His advocacy has expanded. His title at Patagonia—he chuckles at this—is global sport activist. He wears a semi-tattered black T-shirt that reads: “Defend the Sacred, Protect the Arctic Refuge.” It was a big win that he was part of. The Trump administration opened up oil drilling in the Alaskan refuge, but a concerted push, including an aim at Wall Street banks to hold back financing, led to the suspension of drilling leases by the Biden government.
Now that he’s in his forties, Caldwell’s prime, like any elite athlete, is behind him. He still ranks among the best of the best in climbing, but there’s a shift in focus. “My life has been so centred around being this physical athlete,” he notes.
He’s written a memoir, 2017’s The Push. He wants to do more policy work. His Vancouver visit was to promote the climbing-equipment maker Edelrid, which, like Patagonia, focuses on sustainability. He wants to keep using his profile in climbing to bring wider attention to places under threat. One idea in the works is a trip to the Tongass National Forest in Alaska, home to the Devils Thumb, a famous and dangerous spire on top of a glacier bordered by a rainforest. It is remote. “One of the coolest places, anywhere,” Caldwell says. A lot of the old growth has been logged, and the Biden administration is moving to institute new protections. Caldwell talks of stoking wider awareness: “Most people don’t know what the Tongass is.”
He is no stranger to the vicissitudes of politics. He was part of the effort to turn the Bears Ears buttes in Utah into a national monument during the Obama years. In a different sort of lobbying, Caldwell climbed with Sally Jewell, Obama’s Secretary of the Interior. Trump slashed the protected area, and Biden, after more activism, reinstated the boundaries. Politics, in a way, is a climb that never ends. “That’s one thing I’ve realized about environmental issues,” he says. “You have to fight them forever.”
From his home northwest of Denver, he can see the peaks of Rocky Mountain National Park. In an idea he cooked up with an old friend, Adam Stack, the plan was to, as fast as possible, traverse 56 kilometres and climb 17 peaks. Stack ended up dropping out, and Alex Honnold took his place—Honnold being one of Caldwell’s closet friends and climbing partners, and the star of the Oscar-winning documentary Free Solo.
A new short film, Cuddle, tells the story. Part of the plan goes awry, and in the night, the temperature dipping below zero, the pair navigate the difficult terrain by the light of their iPhones. Honnold at a low moment encapsulates how they’re feeling: “Terrible.” Of course, they power through, but as day breaks Caldwell is exhausted and vomits. He rallies, and they finish in 36 hours. It was yet another first.
Caldwell is married, with two children. He faced death half a lifetime ago in Kyrgyzstan. And while precautions are always taken, and safety and preparation underpin all climbing projects—and in the realm of extreme sports, Caldwell isn’t a noted risk taker—there is a stoicism around risk.

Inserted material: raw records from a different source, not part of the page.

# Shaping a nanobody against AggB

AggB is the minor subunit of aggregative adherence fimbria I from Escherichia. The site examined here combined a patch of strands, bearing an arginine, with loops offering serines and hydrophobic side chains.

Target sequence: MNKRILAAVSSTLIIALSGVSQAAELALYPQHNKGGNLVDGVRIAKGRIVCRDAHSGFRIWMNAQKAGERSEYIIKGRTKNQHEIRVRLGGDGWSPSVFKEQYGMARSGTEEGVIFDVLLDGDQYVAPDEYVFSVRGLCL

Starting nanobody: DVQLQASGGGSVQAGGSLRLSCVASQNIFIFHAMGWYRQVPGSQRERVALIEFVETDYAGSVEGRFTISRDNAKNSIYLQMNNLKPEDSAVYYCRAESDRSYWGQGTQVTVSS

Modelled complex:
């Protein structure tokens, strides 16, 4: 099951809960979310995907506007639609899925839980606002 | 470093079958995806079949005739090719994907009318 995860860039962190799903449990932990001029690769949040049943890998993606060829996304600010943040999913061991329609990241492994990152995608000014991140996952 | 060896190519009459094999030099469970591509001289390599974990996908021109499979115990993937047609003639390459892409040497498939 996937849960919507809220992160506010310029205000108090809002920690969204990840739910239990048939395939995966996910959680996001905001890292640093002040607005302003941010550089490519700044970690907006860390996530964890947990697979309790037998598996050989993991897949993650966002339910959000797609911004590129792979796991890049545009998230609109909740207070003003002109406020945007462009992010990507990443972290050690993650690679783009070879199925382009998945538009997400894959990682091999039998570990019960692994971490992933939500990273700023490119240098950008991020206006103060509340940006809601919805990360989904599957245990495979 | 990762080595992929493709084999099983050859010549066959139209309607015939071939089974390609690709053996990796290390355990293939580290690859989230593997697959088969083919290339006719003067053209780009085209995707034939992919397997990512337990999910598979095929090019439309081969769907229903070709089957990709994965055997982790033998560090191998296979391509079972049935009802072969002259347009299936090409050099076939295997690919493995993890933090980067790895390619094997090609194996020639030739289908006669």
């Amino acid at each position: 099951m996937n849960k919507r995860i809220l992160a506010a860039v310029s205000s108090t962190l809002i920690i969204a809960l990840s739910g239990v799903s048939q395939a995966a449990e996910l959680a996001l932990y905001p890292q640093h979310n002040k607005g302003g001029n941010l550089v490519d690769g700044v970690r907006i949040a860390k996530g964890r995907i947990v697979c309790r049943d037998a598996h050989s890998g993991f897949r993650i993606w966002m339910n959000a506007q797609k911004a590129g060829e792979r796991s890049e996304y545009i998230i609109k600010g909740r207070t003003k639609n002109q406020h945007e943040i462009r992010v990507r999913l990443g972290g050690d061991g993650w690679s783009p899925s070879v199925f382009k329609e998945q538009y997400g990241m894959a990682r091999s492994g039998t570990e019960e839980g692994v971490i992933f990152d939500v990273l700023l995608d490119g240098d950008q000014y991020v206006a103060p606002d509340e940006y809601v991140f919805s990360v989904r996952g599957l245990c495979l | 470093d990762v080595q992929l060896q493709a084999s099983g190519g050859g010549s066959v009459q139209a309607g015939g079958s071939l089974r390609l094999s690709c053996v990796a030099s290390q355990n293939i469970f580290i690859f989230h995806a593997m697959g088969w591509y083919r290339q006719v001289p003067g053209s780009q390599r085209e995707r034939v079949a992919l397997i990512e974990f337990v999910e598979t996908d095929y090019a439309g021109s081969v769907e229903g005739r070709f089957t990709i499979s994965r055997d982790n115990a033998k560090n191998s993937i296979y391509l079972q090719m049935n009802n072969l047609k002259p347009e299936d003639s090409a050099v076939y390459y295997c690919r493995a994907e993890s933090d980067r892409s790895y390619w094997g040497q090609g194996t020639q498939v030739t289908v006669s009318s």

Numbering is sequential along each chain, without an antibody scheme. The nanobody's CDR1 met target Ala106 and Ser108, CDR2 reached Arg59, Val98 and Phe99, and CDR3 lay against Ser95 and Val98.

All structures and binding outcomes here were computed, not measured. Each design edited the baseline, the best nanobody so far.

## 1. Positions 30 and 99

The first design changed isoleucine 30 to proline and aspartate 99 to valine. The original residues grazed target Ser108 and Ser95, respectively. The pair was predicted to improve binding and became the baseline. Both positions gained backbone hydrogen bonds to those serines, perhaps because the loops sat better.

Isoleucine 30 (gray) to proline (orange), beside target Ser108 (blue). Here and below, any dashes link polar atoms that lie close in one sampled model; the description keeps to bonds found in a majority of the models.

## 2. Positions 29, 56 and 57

“I do understand, at some level, it could all go south for me,” he says. “I guess that’s just something I’ve learned to accept, which is really hard with a family. There has to be a little bit of a cognitive dissonance at times with these big expeditions.”
He may not look superhuman—he’s 5 foot 9 and 150 pounds—but such expeditions, from El Cap to the Rocky Mountains, are well beyond the reach of most mortals. Asked if his hands are particularly suited to climbing, he says they are actually smaller than most. He figures it’s helped him avoid finger injuries such as strained and ripped tendons common in climbing. He admits he’s not particularly muscular and jokes that “my forearms are tiny.” He credits technique, training, and while he doesn’t use the word, a superhuman endurance.
“My advantage in life is my willingness to suffer,” Caldwell says. “I find joy in the ability to endure.”